The atoms form stars, the stars are grouped into galaxies, the galaxies come together in groups, the groups join in clusters, which in turn are aligned in gigantic filaments, which form huge galactic walls and structures such as Laniakea and that, all together together , … They configure a global cosmic web in which everything seems to be connected … the universe in which we live is the result of an endless battle between two formidable forces: gravity, which tends to unite all things, and accelerated expansion, that makes space grow between them, separating them. Therefore, knowing as precisely as possible the way in which the subject is distributed in the universe is one of the greatest tasks facing astrophysics and cosmology.
On that path, scientists have already encountered some really huge structures in the distant universe, billions of light years away. And it is logical that it is so, because only that great distance allows us Galaxies, which measures, from extreme to extreme, around 750 million light years. Or even things even much bigger.
That, however, does not mean that there are also no similar structures. And now, a team of researchers led by Hans Böhringer, from the Max Planck Institute of extraterrestrial Physics, has just located the largest structure found so far in the nearby universe. The finding, which will be published soon in ‘Astronomy & Astrophysics’, can already be consulted on the ‘Arxiv’ prepublic server.
Quipu’s ‘powers’
It is called Quipu, like the complicated system used by the Incas to count, and extends over 1.3 billion light years, a space in which they would fit, in an Indian row, up to 13,000 galaxies the size of our dairy road. Its enormous mass is equivalent to 2×1017 solar masses, that is, 130,000 times more than that of our own galaxy. But Quipu does not have a linear structure, but branched: a great main ‘thread’ formed by numerous groups of galaxies and from which numerous secondary threads’ leave.
With these credentials, Quipu becomes, in its own right, the largest of the five largest structures known in the nearby universe, where ‘close’ means an area between 424 and 815 million light years of the earth. Together, these five structures contain 45% and all groups of galaxies, 30% of all individual galaxies and up to a quarter of all the matter contained in that portion of universe, although they only occupy 13% of its volume , indicating the extraordinary density of matter that these structures have with respect to the rest of the region.

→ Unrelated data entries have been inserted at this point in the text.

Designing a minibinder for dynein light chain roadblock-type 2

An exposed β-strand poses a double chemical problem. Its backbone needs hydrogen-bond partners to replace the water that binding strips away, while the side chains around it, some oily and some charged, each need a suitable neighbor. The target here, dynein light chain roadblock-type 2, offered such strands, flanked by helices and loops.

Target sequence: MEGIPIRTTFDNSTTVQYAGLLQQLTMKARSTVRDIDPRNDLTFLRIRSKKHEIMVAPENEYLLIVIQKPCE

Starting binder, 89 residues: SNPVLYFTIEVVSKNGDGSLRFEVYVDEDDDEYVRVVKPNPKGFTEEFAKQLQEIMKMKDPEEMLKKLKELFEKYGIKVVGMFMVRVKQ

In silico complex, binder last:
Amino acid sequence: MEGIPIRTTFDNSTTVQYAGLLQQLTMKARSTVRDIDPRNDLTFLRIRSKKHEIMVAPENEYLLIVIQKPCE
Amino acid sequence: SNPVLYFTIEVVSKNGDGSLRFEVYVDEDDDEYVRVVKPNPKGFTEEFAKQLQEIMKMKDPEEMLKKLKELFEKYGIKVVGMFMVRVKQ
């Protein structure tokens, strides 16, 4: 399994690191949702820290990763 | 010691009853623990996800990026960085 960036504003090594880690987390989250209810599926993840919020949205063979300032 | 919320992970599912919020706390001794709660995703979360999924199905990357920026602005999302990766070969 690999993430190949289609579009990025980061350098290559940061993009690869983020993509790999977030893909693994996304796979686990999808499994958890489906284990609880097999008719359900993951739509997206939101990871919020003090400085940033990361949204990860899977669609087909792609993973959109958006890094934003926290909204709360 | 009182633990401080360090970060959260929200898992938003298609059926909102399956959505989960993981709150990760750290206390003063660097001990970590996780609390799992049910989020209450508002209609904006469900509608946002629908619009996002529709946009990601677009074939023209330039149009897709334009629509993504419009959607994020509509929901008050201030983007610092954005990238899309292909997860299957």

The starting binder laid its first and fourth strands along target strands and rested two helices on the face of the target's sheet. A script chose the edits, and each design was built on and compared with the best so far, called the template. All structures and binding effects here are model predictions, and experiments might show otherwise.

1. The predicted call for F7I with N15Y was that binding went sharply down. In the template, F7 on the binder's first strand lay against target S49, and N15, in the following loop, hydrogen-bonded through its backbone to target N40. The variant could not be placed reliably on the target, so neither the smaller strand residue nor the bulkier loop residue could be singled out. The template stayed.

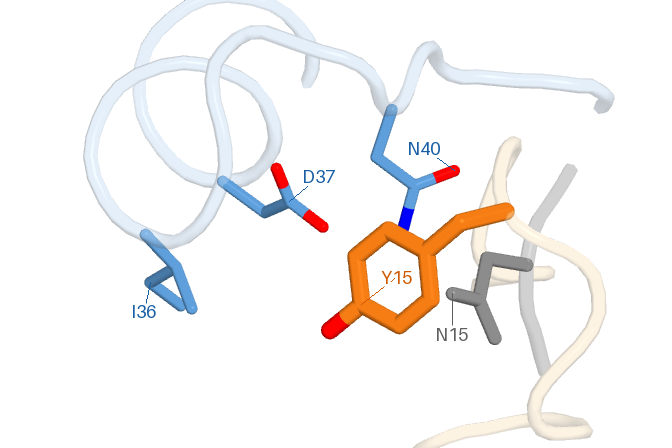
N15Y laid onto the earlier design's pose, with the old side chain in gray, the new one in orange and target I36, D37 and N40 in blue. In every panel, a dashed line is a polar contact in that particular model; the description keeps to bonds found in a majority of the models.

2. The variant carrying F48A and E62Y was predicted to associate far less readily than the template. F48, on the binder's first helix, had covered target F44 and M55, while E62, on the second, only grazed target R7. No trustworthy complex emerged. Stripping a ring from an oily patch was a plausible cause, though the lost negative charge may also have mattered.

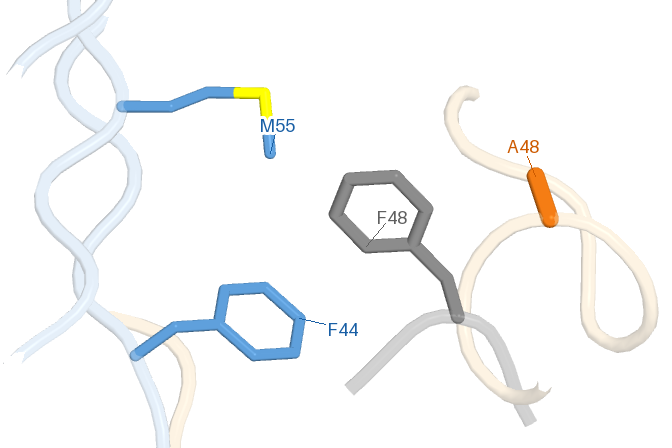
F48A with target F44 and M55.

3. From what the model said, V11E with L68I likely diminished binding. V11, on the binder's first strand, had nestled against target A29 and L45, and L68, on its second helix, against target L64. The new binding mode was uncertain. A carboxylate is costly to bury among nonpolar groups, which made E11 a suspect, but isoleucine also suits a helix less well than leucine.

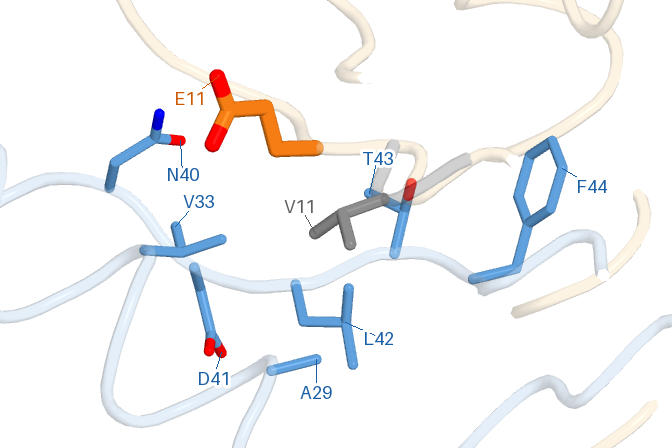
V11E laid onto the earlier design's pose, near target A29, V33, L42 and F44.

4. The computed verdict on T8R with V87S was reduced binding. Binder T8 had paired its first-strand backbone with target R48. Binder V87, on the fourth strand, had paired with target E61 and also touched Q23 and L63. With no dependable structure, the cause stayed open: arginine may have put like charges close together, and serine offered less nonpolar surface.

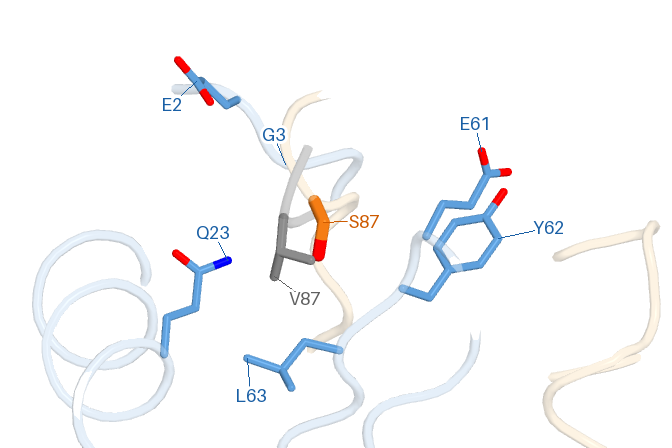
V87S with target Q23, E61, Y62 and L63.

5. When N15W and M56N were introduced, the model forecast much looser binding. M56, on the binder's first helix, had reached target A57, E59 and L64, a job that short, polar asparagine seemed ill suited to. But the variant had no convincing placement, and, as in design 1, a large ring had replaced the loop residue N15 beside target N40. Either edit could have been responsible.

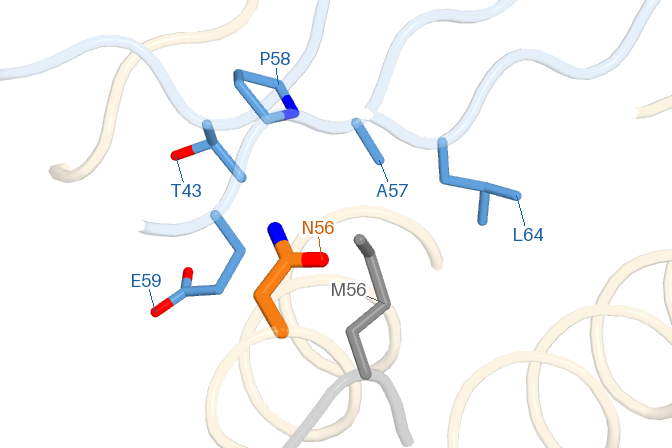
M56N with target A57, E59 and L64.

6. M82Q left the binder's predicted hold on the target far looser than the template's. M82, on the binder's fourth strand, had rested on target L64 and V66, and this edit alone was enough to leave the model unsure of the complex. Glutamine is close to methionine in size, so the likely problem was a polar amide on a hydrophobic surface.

Which, on the other hand, is not surprising, because we know that all the subject of the universe is organized as an immense ‘cosmic web’, in which the filaments (rivers of light made of galaxies groups), converge in central nodes, of greater density, and are surrounded by immense gaps. In the distant universe, even greater structures have been found, even ‘impossible’ for current theories, such as the ‘giant arch’ of galaxies, discovered in 2021 and whose length is 3.3 billion light years, or the gigantic ‘galaxies ring ‘Observed in 2024 and whose diameter is 1.3 billion light years. Both structures, in fact, are so huge that they challenge the cosmological principle, one of the central axes of modern cosmology and according to which, at scales large enough (equal to or greater than 1.2 billion light years) the matter is distributed soft And evenly everywhere, so that the universe should be the same in all directions, with nothing that stands out on the rest.
Objects such as Quipu, however, fit with current models, and scientists try to find out if their presence, unknown until now, could somehow affect cosmological measurements and be, perhaps, a possible solution to one of the greater mysteries that science faces today: the famous hubble tension, the disagreement between different methods to estimate the expansion rate of the universe.